(Data entries)
<<<<
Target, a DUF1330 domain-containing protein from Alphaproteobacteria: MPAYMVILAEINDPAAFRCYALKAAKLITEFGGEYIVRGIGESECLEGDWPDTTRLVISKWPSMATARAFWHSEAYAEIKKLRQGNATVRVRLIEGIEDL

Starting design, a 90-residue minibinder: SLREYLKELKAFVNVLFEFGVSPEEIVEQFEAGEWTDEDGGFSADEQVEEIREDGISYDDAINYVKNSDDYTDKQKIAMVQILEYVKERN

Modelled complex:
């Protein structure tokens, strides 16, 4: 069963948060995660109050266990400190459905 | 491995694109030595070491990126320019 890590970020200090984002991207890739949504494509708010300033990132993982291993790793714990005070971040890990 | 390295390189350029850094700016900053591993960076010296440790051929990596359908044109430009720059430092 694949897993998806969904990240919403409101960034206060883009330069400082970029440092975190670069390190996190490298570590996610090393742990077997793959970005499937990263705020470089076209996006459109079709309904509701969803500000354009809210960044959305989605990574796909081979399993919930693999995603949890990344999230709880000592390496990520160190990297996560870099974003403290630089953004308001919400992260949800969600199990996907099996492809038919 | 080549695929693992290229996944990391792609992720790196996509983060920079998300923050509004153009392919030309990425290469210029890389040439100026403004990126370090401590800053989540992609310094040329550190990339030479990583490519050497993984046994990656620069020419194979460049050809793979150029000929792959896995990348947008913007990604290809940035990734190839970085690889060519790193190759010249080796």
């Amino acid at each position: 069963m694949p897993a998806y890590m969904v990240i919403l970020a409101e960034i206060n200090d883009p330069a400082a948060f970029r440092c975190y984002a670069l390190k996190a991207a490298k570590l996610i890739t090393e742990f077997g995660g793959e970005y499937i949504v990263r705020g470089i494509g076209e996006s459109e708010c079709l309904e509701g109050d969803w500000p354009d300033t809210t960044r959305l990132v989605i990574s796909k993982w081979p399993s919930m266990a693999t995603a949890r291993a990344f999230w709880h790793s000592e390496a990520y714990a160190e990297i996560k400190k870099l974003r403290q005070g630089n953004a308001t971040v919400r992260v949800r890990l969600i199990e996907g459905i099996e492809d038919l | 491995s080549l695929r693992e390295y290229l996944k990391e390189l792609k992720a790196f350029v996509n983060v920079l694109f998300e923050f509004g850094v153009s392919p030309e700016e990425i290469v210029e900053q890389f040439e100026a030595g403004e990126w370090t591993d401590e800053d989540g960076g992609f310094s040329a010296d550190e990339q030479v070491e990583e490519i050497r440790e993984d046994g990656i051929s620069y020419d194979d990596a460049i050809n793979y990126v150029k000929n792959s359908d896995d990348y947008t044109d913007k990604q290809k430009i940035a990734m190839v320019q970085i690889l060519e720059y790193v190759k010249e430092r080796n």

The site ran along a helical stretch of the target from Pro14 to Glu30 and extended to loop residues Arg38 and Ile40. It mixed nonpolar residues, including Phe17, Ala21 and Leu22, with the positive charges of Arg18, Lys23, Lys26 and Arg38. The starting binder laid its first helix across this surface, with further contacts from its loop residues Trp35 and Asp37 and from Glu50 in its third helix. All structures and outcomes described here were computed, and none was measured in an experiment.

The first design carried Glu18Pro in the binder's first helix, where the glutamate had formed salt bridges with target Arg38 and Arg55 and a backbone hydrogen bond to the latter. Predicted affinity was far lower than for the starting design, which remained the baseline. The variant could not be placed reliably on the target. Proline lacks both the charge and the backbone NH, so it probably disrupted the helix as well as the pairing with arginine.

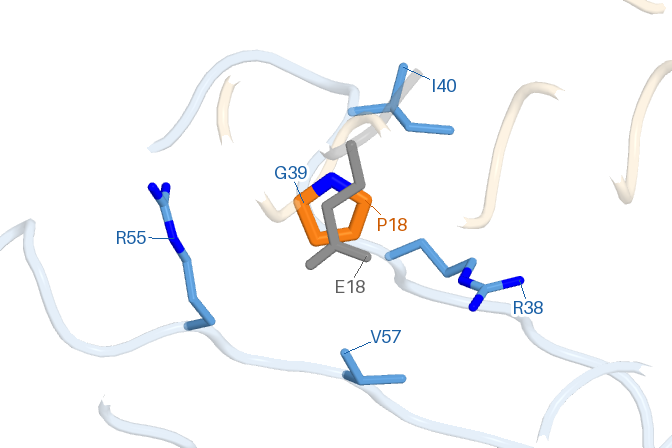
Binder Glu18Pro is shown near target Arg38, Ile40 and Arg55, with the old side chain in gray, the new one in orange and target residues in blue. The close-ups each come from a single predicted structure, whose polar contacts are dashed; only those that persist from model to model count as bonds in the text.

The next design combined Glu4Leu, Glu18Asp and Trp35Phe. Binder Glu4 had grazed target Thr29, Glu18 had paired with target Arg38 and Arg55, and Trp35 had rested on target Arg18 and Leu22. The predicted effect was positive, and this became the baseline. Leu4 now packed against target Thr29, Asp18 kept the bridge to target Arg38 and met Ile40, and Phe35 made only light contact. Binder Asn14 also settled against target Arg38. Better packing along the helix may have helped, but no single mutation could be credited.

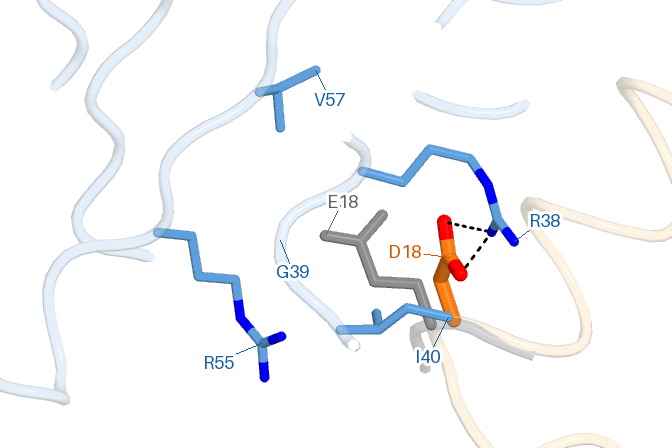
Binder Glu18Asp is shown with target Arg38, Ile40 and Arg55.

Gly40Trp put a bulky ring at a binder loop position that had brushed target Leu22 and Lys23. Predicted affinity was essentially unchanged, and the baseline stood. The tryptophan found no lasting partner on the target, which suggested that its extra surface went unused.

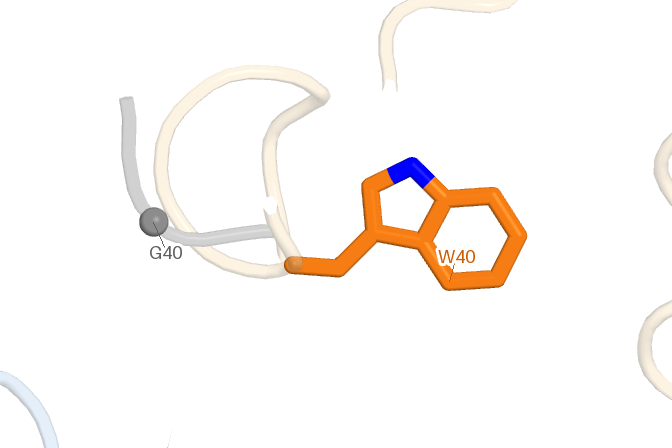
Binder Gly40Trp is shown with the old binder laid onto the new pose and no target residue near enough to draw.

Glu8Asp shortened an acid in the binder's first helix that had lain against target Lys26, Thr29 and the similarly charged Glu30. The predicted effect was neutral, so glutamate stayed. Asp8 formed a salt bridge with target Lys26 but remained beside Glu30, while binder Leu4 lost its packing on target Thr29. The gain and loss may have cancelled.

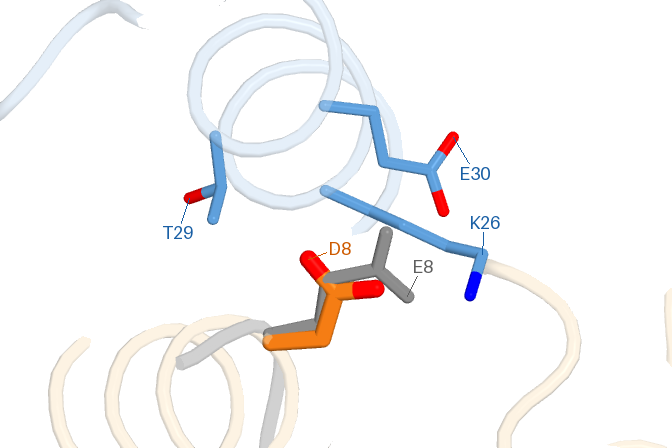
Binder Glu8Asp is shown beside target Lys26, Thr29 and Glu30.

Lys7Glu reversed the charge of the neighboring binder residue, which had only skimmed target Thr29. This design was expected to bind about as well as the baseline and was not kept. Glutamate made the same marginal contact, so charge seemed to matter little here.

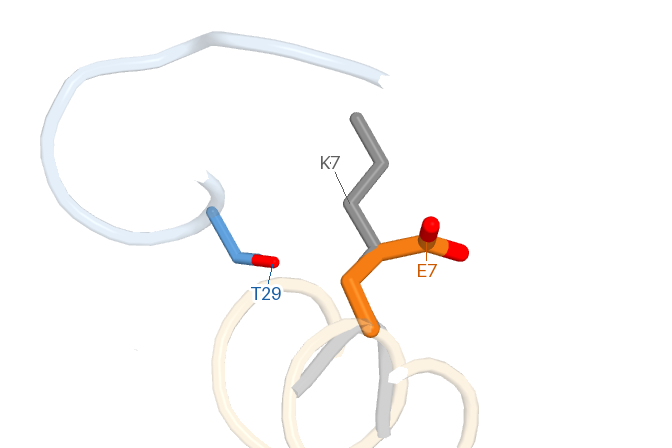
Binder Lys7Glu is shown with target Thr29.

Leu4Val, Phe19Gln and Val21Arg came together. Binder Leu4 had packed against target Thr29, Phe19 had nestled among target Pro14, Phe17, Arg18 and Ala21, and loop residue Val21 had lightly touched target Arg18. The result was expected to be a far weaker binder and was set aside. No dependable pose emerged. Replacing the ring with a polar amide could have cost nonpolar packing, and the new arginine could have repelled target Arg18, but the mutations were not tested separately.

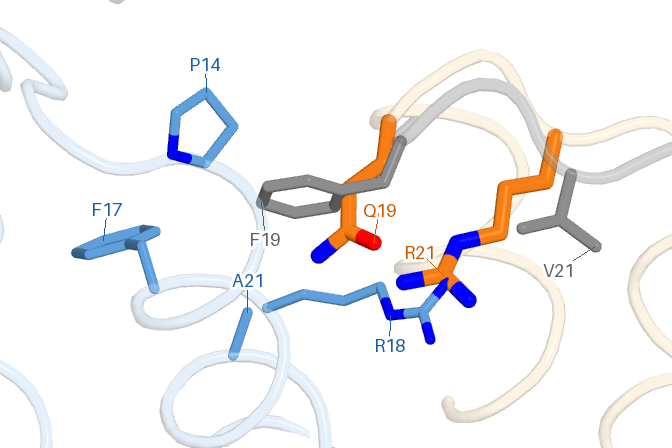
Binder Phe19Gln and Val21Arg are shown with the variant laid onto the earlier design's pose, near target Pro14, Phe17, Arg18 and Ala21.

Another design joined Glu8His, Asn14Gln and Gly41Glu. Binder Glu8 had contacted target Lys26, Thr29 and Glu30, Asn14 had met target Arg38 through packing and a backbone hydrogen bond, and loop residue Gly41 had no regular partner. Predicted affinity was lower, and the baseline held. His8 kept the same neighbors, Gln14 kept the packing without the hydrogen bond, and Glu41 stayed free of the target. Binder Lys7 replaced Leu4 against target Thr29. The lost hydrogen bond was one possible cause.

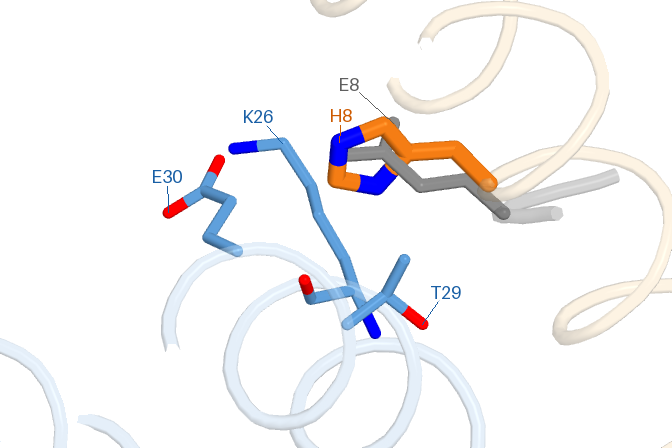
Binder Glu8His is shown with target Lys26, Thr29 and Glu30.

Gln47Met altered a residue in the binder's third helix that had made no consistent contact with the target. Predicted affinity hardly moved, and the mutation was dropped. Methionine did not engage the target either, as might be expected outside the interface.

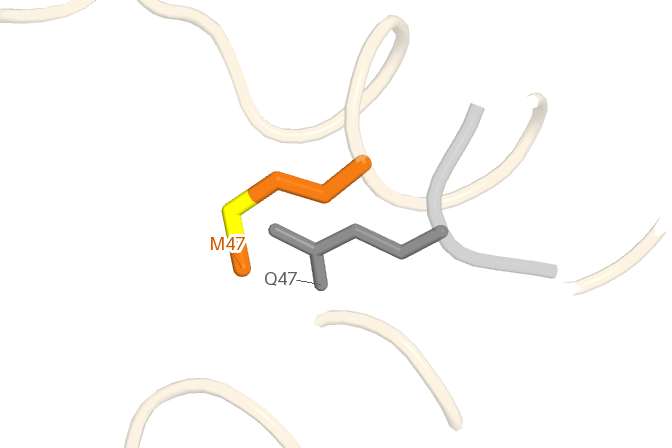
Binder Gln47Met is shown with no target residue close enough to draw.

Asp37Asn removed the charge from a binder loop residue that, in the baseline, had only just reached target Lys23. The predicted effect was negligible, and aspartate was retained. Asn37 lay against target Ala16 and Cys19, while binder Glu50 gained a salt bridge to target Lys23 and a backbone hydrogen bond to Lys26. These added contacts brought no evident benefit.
>>>>
** Your objective **
Repeat the entries above exactly, from the first line through the line containing "structure tokens, strides".

** Output **
Target, a DUF1330 domain-containing protein from Alphaproteobacteria: MPAYMVILAEINDPAAFRCYALKAAKLITEFGGEYIVRGIGESECLEGDWPDTTRLVISKWPSMATARAFWHSEAYAEIKKLRQGNATVRVRLIEGIEDL

Starting design, a 90-residue minibinder: SLREYLKELKAFVNVLFEFGVSPEEIVEQFEAGEWTDEDGGFSADEQVEEIREDGISYDDAINYVKNSDDYTDKQKIAMVQILEYVKERN

Modelled complex:
């Protein structure tokens, strides 16, 4: 069963948060995660109050266990400190459905 | 491995694109030595070491990126320019 890590970020200090984002991207890739949504494509708010300033990132993982291993790793714990005070971040890990 | 390295390189350029850094700016900053591993960076010296440790051929990596359908044109430009720059430092 694949897993998806969904990240919403409101960034206060883009330069400082970029440092975190670069390190996190490298570590996610090393742990077997793959970005499937990263705020470089076209996006459109079709309904509701969803500000354009809210960044959305989605990574796909081979399993919930693999995603949890990344999230709880000592390496990520160190990297996560870099974003403290630089953004308001919400992260949800969600199990996907099996492809038919 | 080549695929693992290229996944990391792609992720790196996509983060920079998300923050509004153009392919030309990425290469210029890389040439100026403004990126370090401590800053989540992609310094040329550190990339030479990583490519050497993984046994990656620069020419194979460049050809793979150029000929792959896995990348947008913007990604290809940035990734190839970085690889060519790193190759010249080796």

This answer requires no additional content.